Among them was Toronado Capital Management’s Stephen Perkins.
Perkins currently has his eye on Blackline (NASDAQ: BL), a cloud-based software-as-a-service (SaaS) company that automates accounting processes for mid-sized companies.
Blackline boasts more than 237,000 customers in 130 counties with a 97% retention rate since 2013. In its last reported quarter, Blackline reported a 26% jump in revenue to $69.7 million, a 1,120% year-over-year increase in non-GAAP net income at $6.1 million, and an 82.7% increase in adjusted gross margin for the quarter.
Not only is its retention rate incredibly high—which means once Blackline adds a new customer, they almost never lose it—its scored a net revenue retention rate of 108%, which means existing customers spent an additional 8% with Blackline this year.
According to Perkins, Blackline’s products replace Microsoft Excel with “digitally automated workflows,” and is the “leading product” in the fintech space. Perkins also pointed out that more than half of Fortune 50 companies use Blackline’s software.
Perkins also noted that Blackline has a large “underpenetrated” market and it is expanding its sales efforts, which should boost growth over the long run.
Perkins isn’t the only analyst bullish on Blackline. Earlier this month, First Analysis initiated coverage on the stock with an Outperform rating and a 12-month price target of $55 – 17% higher than the current price.
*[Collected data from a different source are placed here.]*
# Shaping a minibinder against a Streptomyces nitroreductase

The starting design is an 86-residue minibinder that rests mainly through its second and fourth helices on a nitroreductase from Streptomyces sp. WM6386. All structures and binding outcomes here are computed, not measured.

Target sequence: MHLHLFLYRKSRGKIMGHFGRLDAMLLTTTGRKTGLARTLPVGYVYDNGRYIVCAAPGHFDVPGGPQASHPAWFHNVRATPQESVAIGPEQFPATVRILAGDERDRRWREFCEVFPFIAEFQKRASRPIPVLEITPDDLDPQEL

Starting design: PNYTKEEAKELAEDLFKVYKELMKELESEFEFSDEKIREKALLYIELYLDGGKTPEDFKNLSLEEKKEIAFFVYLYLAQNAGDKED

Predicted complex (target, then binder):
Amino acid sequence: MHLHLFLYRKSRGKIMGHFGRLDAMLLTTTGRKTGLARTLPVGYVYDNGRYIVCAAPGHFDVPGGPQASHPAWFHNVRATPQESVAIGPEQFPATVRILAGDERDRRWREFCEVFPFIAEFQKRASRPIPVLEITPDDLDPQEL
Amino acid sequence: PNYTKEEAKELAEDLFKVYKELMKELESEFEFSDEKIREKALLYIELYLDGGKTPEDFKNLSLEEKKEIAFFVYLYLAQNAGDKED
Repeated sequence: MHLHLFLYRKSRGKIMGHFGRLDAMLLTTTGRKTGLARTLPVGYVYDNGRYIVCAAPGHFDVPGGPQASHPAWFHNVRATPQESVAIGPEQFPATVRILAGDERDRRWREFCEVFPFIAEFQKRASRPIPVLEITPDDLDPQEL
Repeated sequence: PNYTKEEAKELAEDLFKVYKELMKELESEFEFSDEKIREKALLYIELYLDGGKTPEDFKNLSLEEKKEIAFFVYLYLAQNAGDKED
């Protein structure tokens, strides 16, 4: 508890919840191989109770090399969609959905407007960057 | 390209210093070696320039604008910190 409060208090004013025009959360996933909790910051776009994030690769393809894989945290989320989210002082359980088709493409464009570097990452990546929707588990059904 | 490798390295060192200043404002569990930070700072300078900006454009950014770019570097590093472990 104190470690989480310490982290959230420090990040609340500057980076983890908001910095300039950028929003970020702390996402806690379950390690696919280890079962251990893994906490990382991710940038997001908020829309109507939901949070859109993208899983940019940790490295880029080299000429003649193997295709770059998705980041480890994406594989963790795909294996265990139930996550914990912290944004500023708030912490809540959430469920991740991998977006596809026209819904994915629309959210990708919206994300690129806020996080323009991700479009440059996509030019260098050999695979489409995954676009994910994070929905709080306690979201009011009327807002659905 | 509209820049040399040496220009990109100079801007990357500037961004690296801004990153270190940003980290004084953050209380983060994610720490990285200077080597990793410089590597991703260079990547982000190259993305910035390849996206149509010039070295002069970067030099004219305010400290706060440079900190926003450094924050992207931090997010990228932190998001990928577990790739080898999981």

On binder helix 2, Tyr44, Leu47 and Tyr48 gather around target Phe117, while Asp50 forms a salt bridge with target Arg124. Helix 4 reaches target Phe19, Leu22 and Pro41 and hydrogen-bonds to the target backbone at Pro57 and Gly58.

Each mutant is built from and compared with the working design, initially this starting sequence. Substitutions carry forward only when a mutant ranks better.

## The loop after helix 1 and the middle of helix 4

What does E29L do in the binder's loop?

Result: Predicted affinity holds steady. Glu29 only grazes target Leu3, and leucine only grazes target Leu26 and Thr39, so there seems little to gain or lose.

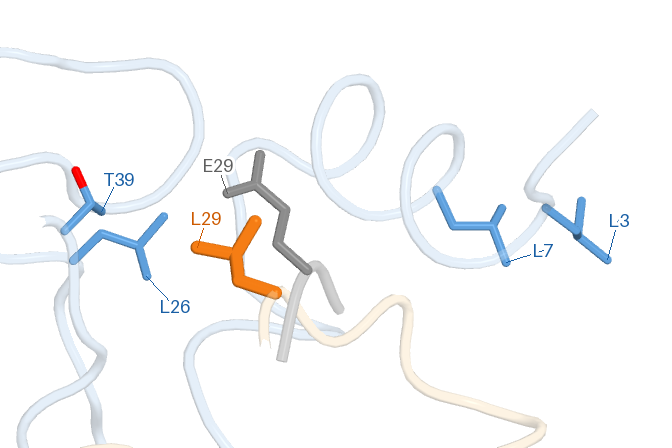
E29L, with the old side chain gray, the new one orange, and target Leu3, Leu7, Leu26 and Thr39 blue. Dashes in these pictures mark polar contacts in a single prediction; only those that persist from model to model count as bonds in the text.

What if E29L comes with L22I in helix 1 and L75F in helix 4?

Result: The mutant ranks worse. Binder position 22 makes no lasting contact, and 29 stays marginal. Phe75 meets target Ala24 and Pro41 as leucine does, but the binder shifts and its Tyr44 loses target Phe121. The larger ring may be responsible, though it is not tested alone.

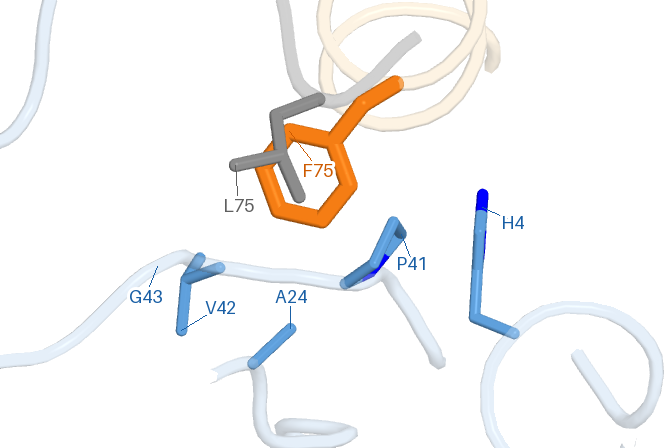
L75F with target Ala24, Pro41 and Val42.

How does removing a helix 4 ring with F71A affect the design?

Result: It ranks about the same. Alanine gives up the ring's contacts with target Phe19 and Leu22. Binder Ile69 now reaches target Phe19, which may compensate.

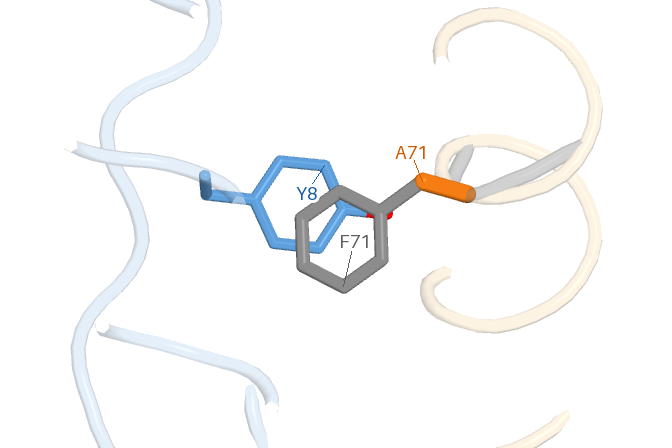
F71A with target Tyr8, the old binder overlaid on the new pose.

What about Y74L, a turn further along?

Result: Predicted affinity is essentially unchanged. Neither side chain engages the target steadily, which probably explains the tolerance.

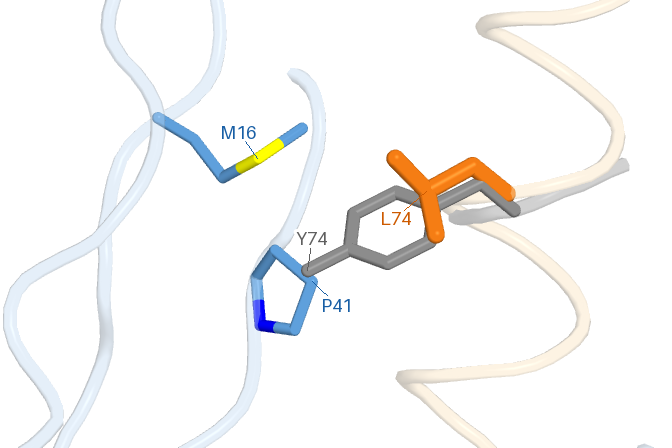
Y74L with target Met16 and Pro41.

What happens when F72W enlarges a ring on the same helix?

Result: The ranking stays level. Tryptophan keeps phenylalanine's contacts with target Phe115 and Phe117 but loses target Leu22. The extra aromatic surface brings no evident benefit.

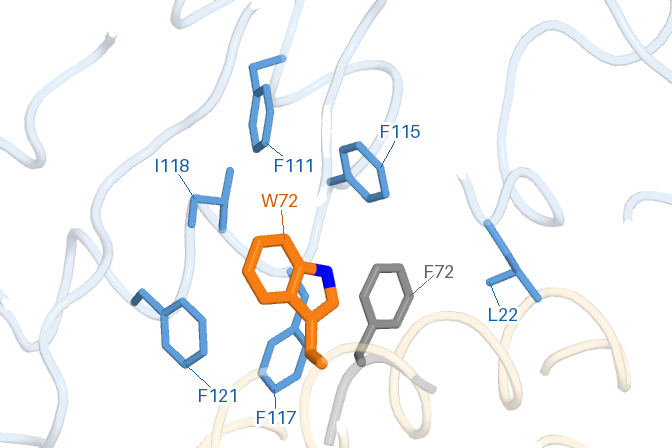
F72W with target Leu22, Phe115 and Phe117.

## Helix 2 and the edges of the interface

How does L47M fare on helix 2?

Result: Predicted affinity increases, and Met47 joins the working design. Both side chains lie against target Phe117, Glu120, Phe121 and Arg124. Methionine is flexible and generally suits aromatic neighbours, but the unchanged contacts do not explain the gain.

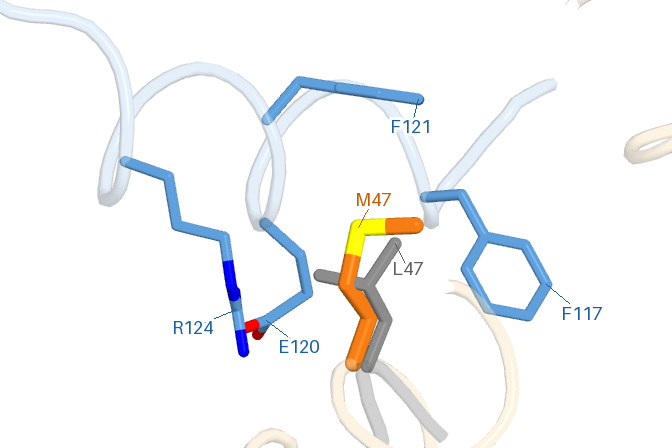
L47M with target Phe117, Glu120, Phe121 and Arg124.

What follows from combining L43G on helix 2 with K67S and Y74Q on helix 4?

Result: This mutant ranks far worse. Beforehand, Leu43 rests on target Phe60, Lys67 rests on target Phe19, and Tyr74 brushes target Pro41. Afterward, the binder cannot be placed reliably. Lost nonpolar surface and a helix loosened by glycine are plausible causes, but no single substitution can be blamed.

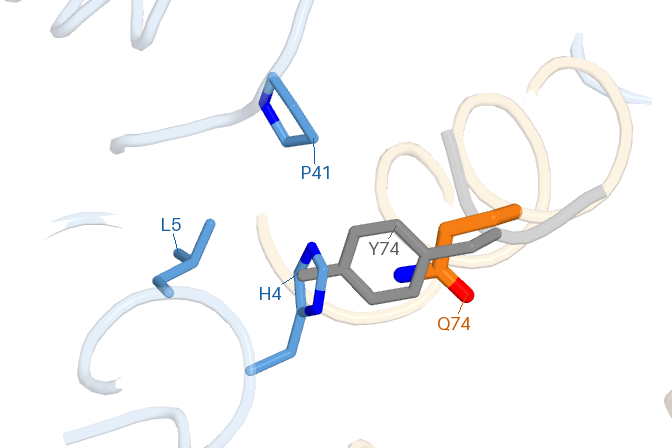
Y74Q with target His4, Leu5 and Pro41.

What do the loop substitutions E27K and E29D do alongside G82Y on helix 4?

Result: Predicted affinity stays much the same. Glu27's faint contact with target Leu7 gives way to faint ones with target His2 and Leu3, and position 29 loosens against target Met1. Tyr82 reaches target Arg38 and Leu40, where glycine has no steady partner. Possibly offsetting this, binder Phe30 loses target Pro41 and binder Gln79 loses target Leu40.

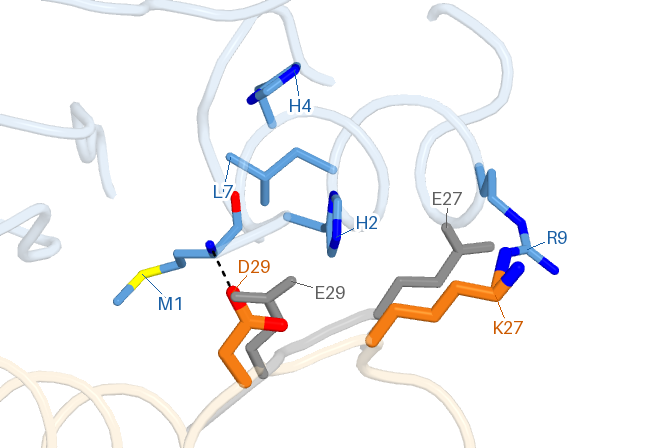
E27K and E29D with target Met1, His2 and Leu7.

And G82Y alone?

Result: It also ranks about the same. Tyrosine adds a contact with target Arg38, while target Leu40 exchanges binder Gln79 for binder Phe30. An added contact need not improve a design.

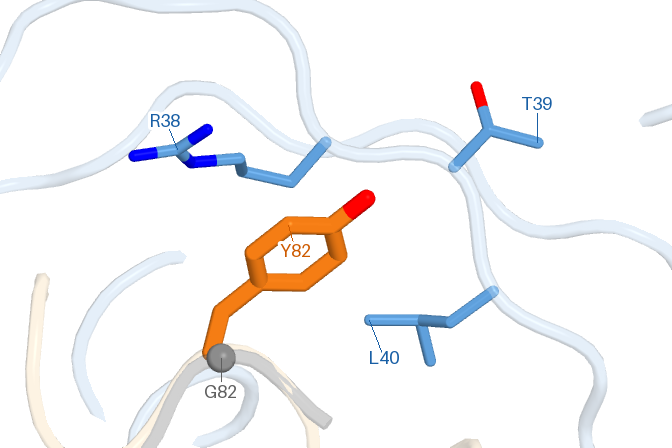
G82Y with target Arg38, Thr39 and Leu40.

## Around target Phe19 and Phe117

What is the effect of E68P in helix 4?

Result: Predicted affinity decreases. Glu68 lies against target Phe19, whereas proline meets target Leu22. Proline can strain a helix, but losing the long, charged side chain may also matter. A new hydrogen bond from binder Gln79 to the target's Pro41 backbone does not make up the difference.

The average analyst price target indicates nearly 14% upside over the next year.
AltraVue Capital’s Touk Sinantha likes commercial-stage biopharma stock SIGA Technologies (NASDAQ: SIGA).
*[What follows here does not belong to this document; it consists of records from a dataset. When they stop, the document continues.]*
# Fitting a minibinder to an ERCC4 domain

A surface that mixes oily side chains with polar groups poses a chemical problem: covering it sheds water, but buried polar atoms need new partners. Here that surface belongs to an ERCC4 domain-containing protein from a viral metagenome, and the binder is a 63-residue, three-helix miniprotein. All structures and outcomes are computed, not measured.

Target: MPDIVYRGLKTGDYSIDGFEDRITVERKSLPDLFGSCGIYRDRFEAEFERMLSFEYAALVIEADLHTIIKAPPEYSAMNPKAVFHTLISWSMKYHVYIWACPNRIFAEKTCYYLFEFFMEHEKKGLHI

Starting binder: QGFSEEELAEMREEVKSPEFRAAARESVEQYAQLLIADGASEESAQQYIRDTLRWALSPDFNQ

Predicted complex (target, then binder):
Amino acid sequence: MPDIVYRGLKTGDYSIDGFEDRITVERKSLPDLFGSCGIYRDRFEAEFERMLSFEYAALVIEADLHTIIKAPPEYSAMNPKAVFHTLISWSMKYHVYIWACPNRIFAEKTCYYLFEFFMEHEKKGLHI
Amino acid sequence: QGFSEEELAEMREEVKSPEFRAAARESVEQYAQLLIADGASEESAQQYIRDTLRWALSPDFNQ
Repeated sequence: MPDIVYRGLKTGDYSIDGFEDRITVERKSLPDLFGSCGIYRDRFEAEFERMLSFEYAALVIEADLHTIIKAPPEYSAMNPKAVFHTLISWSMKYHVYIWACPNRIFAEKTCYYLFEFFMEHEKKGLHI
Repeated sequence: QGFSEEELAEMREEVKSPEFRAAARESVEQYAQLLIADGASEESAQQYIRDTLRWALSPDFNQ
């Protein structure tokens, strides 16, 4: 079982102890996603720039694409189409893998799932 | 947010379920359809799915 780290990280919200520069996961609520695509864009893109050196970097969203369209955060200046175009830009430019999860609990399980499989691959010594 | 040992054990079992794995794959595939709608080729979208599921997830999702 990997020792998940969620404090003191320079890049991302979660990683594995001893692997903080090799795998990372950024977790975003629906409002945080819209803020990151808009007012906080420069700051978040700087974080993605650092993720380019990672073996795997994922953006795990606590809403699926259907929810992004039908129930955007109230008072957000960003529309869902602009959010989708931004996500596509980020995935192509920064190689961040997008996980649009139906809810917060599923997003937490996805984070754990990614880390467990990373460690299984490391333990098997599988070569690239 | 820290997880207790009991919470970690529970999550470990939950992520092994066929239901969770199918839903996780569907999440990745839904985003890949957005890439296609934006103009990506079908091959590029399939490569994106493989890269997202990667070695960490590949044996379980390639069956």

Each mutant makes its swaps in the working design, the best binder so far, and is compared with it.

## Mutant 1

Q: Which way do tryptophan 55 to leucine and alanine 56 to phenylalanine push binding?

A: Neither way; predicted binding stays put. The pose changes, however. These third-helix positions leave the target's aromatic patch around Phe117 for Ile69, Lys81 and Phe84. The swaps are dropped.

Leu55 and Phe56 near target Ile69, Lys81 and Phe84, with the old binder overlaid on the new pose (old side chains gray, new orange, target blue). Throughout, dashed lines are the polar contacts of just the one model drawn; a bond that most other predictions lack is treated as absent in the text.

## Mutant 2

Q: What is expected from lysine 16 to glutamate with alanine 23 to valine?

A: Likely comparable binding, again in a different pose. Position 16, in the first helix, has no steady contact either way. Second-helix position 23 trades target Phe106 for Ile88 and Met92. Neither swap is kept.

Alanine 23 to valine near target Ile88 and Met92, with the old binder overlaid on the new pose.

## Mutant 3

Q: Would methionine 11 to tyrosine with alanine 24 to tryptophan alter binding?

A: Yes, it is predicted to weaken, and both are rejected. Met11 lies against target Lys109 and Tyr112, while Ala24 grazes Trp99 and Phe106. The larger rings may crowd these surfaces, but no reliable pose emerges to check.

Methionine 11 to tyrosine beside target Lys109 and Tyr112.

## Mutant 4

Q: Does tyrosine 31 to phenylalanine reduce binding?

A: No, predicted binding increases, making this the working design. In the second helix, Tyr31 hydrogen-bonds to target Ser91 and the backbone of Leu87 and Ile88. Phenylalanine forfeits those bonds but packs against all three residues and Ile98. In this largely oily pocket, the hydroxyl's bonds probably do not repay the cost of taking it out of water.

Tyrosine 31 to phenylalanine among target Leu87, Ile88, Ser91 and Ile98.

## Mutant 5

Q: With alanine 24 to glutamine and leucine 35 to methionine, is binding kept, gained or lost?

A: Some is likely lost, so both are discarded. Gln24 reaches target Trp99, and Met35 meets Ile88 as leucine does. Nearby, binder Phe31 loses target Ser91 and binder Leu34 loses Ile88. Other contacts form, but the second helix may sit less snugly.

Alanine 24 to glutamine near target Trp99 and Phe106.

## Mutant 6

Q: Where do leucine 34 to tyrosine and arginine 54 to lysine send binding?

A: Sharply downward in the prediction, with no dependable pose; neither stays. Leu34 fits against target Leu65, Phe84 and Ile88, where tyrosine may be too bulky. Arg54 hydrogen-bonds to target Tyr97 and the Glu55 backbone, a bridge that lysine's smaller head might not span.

Early this month, SIGA announced that it had reached concurrence with the FDA that no further clinical studies would be required for the IV formulation of TPOXX (tecovirimat) for the treatment of smallpox, and the company plans to file a New Drug Application for the formulation in 2020.
“We are pleased to reach this milestone with the FDA in the development of the IF formulation of TPOXX,” Phil Gomez, CEO of SIGA Technologies, said in a press release. “We will now focus on finalizing the commercial production capability for IV TPOXX and submitting the NDA in 2020.”
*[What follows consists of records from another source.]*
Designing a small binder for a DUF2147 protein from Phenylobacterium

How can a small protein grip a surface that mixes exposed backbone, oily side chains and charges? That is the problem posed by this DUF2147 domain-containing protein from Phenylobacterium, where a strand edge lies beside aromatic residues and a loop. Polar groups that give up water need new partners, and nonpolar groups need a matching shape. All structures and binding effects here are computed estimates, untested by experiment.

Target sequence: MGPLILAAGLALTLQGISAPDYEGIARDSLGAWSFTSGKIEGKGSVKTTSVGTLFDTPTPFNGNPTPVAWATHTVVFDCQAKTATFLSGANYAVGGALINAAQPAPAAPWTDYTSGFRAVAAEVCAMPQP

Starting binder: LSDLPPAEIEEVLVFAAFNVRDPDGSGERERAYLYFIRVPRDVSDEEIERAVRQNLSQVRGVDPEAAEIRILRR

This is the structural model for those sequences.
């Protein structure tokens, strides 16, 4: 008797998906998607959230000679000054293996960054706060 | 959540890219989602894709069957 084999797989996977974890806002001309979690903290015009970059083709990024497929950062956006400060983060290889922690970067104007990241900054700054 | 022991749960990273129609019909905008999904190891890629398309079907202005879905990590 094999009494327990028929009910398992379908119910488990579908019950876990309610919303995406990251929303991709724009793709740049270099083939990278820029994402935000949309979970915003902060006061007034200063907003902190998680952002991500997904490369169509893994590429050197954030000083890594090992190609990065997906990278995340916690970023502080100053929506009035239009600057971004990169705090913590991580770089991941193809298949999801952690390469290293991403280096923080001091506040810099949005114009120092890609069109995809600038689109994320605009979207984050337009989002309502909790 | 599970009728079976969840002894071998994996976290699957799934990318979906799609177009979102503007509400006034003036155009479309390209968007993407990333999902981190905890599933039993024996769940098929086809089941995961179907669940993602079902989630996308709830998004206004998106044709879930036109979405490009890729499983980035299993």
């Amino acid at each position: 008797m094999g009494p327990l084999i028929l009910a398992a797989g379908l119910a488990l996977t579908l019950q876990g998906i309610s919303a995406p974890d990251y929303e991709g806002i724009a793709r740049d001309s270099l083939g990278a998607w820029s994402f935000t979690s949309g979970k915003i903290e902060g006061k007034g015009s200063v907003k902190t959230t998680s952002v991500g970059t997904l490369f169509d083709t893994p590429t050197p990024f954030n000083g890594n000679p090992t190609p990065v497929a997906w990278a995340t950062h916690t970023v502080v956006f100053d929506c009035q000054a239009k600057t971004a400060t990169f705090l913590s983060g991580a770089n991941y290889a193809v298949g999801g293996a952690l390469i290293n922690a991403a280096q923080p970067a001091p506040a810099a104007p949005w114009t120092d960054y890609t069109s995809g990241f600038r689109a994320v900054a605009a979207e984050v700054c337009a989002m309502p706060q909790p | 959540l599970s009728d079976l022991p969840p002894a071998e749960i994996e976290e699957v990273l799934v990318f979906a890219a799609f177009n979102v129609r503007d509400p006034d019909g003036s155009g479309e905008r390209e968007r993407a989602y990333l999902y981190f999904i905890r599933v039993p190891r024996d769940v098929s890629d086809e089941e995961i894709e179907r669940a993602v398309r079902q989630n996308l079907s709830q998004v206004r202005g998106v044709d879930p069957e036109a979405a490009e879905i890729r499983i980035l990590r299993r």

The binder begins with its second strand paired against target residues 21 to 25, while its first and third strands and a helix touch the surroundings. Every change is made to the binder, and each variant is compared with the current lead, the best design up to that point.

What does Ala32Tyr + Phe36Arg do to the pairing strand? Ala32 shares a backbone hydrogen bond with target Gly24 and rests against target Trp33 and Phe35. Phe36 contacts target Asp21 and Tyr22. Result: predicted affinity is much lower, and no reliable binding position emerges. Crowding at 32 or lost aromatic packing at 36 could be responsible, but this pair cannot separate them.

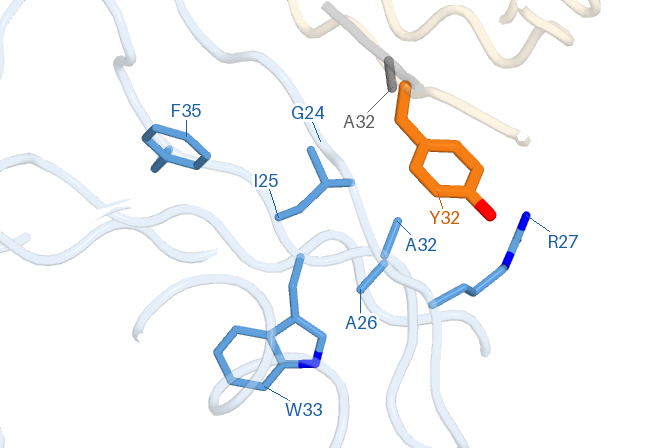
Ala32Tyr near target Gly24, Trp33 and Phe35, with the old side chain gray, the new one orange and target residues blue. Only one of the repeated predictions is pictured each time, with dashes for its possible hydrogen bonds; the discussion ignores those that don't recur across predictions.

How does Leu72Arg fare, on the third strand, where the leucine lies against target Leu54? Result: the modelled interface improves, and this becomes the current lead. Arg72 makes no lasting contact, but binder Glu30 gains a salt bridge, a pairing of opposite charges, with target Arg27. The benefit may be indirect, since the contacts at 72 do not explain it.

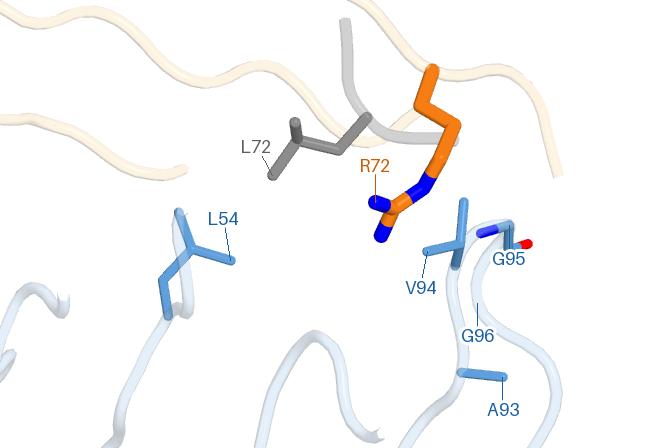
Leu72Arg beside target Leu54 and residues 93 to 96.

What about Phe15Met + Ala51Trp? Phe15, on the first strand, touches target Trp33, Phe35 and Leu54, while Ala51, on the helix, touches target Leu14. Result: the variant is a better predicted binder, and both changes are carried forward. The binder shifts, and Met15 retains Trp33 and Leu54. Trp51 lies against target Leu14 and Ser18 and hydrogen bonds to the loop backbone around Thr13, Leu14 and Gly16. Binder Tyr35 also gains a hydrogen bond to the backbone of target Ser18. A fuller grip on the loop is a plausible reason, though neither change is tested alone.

According to Sinantha, SIGA is a “super conventional biotech” considering its focus on smallpox, and noted that the company has over $100 million in net cash and its research and development expenses are funded by the government.
Sinantha sees more than 30% upside for the stock over the next 12 months, and says the stock could see a push from international sales as G-8 companies stockpile vaccines.
And finally, Stamina Capital’s Christopher Weldon is bullish on Adyen (OTC: ADYYF).
Weldon says Adyen is the lowest-cost payments processor around, and said it is used by several other fast-growing tech companies including Facebook (NASDAQ: FB), Netflix (NASDAQ: NFLX), Spotify (NYSE: SPOT), and Uber (NYSE: UBER).
The Stamina portfolio manager says Adyen has the potential to double over the next three years.
Goldman Sachs (NYSE: GS) is also bullish on the stock and just last week, analyst Mohammed Moawalla upgraded Adyen to Goldman’s Conviction Buy list with a price target of 960 euros ($1,067.85) – 55.5% higher than the current price.
Moawalla said Adyen’s “attractive” competitive positioning and secular growth dynamics in payments should help it to outgrow the market.